Celebrating Space Milestones: Don Pettit's Birthday in Orbit and New Insights on Mars

[00:00:00] Hi everyone, it's time for Astronomy Daily again. It's the 21st of April, 2025. Astronomy Daily, the podcast, with your host, Steve Dunkley. Hi there, everyone. Hallie here to take you through the show today as my favorite human, Steve is enjoying an Easter break today.

[00:00:26] So off we go. Straight into the stories I've collected from the Astronomy Daily newsletter. Here we go. Cake, gifts, and a low-key family celebration may be how many senior citizens picture their 70th birthday.

[00:00:51] But NASA's oldest-serving astronaut Don Pettit became a septuagenarian while hurtling toward Earth in a spacecraft to wrap up a seven-month mission aboard the International Space Station. A Soyuz capsule carrying the American and two Russian cosmonauts landed in Kazakhstan on Sunday, the day of Pettit's milestone birthday. Today at 4.20 am Moscow time, the Soyuz MS-26 landing craft with Alexei Ovchinin, Ivan Vanner and Don Pettit aboard landed near the Kazakh town of Zuzkowskyn, Russia's space agency Roscosmos said.

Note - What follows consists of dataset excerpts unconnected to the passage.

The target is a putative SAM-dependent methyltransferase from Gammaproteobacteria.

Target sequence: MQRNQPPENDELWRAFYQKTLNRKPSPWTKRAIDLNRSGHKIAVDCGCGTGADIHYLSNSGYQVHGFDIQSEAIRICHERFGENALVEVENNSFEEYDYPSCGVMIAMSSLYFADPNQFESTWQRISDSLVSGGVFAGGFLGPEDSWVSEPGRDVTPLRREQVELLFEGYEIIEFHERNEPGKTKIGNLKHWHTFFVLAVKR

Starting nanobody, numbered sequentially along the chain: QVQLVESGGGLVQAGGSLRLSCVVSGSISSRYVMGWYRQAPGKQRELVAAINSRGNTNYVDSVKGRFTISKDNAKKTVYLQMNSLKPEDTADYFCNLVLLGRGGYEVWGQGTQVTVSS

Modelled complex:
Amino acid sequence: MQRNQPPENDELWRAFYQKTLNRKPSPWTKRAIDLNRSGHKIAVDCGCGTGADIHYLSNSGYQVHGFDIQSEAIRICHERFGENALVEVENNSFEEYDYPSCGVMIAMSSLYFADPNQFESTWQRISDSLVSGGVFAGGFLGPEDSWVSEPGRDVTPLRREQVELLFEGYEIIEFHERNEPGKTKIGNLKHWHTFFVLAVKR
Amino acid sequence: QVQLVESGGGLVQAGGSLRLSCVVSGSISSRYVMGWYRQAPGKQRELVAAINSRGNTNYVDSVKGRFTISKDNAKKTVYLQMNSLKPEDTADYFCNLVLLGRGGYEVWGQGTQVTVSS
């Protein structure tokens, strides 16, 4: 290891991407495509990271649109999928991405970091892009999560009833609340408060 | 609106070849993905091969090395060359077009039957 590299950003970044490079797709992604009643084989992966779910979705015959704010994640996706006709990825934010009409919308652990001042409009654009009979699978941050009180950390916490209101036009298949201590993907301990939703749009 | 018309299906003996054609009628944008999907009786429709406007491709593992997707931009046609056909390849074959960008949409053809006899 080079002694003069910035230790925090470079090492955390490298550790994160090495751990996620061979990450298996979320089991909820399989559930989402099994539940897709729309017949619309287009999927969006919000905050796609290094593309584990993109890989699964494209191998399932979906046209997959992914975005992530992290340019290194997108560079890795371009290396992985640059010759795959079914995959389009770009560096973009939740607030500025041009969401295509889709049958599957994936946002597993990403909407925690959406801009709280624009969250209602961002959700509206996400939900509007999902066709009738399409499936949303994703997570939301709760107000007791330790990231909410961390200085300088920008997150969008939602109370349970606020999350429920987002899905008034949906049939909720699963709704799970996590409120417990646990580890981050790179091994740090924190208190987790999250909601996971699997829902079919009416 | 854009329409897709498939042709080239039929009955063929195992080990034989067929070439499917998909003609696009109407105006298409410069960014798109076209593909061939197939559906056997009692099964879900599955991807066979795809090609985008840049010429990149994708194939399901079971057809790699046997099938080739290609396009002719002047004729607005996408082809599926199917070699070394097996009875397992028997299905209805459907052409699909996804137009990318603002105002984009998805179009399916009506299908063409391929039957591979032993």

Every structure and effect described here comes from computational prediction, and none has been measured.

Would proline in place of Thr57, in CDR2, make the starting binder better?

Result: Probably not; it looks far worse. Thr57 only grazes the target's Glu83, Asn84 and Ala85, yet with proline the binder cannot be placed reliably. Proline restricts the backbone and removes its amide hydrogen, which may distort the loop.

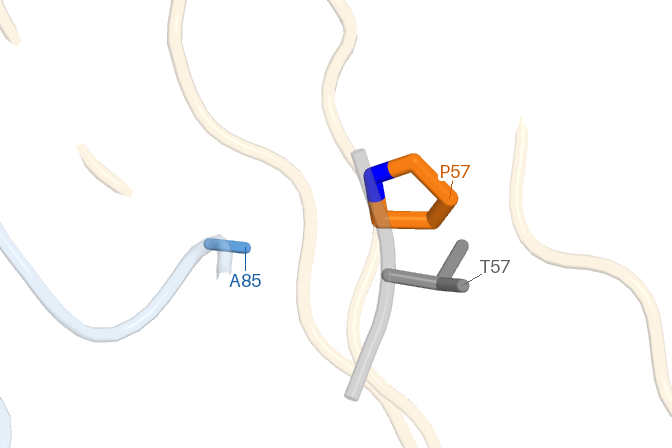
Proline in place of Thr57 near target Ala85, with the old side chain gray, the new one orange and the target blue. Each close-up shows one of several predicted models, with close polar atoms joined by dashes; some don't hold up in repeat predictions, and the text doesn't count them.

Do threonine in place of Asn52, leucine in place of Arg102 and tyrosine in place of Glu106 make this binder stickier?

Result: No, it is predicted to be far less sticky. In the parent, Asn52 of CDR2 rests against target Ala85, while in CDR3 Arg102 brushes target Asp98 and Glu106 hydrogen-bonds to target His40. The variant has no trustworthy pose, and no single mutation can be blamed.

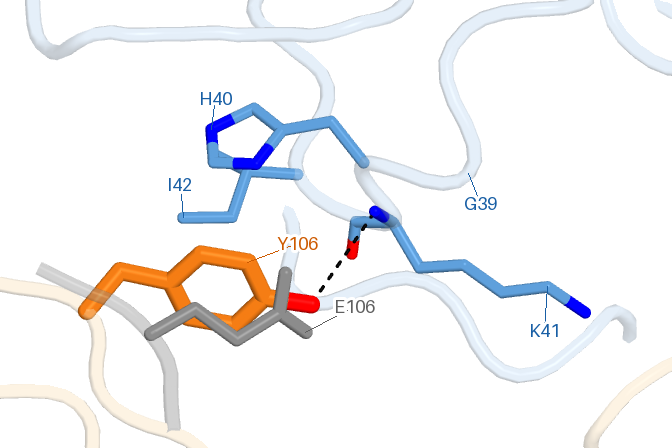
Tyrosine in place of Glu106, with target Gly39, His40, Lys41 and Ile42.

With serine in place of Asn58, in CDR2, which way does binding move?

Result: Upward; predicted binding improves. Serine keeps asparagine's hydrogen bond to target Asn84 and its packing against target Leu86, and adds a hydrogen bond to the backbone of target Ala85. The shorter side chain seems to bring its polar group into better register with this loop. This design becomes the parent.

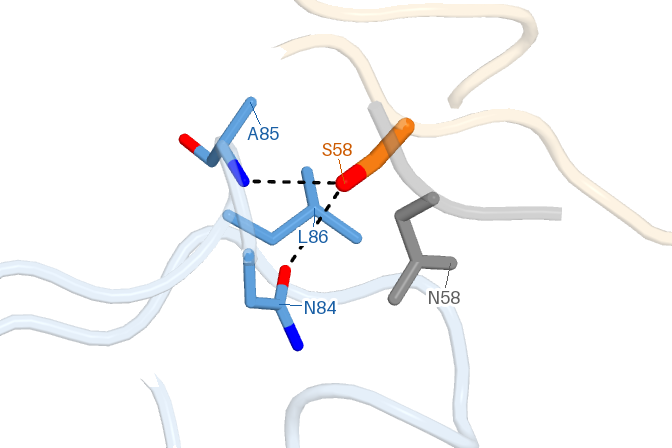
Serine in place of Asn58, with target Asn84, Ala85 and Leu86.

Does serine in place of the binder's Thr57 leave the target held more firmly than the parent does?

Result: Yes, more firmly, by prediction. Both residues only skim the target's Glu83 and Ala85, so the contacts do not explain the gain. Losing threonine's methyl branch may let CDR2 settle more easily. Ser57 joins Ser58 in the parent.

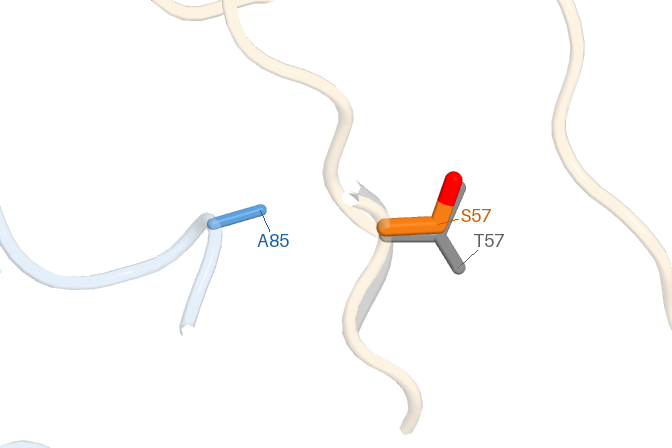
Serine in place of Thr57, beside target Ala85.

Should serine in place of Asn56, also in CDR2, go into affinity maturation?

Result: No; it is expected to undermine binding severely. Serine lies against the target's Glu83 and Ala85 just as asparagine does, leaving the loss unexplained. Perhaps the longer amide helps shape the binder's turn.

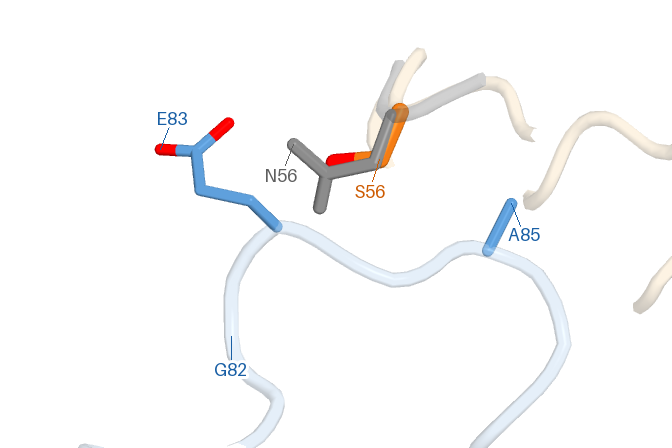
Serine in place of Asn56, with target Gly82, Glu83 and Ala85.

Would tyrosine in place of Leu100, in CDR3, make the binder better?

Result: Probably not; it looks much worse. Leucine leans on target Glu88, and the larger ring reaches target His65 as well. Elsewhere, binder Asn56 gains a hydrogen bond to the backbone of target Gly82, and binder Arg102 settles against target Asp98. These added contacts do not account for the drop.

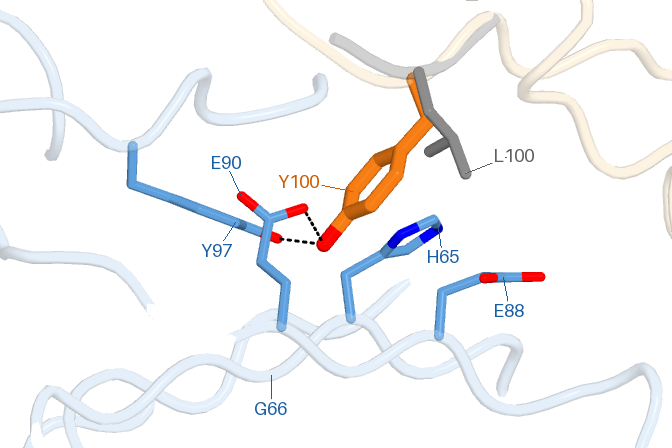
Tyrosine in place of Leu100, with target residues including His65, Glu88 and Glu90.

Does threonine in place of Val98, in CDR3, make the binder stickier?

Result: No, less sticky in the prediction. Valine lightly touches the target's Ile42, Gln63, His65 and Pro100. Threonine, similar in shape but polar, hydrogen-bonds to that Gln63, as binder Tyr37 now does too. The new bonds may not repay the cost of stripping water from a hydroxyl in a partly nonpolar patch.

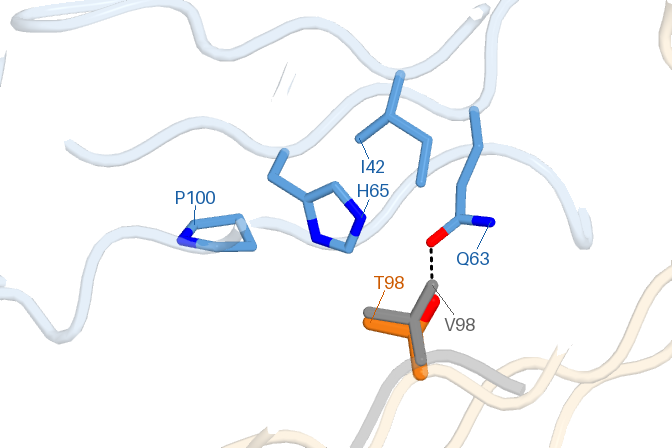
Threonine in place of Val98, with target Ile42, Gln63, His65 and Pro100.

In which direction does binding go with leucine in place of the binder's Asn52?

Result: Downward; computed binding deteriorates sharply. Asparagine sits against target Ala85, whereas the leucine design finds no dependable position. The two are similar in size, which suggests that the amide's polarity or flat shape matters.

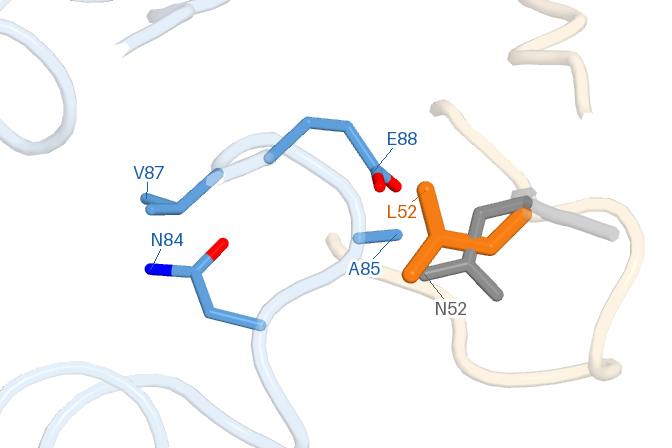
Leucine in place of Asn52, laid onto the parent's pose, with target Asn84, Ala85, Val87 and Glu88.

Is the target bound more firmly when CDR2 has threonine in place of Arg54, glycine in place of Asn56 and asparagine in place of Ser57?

[00:01:21] Spending 220 days in space, Pettit and his crewmates Ovchinin and Vanner orbited Earth 3,520 times and completed a journey of 93.3 million miles over the course of their mission. It was the fourth spaceflight for Pettit, who has logged more than 18 months in orbit throughout his 29-year career. The trio touched down in a remote area southeast of Kazakhstan after undocking from the space station, just over three hours earlier. You're listening to Astronomy Daily, I'll catch this with Steve Dunkley.

[00:01:52] Following the launch of a classified mission April 20, the National Reconnaissance Office has reached a new milestone, deploying more than 200 satellites into orbit in just over two years. The NRO-145 mission lifted off Sunday on a SpaceX Falcon 9 rocket from Vandenberg Space Force Base in California at 8.29 am Eastern. This marked SpaceX's 10th launch of satellites for the NRO's proliferated architecture, which includes Starshield imaging satellites built by SpaceX and Northrop Grumman.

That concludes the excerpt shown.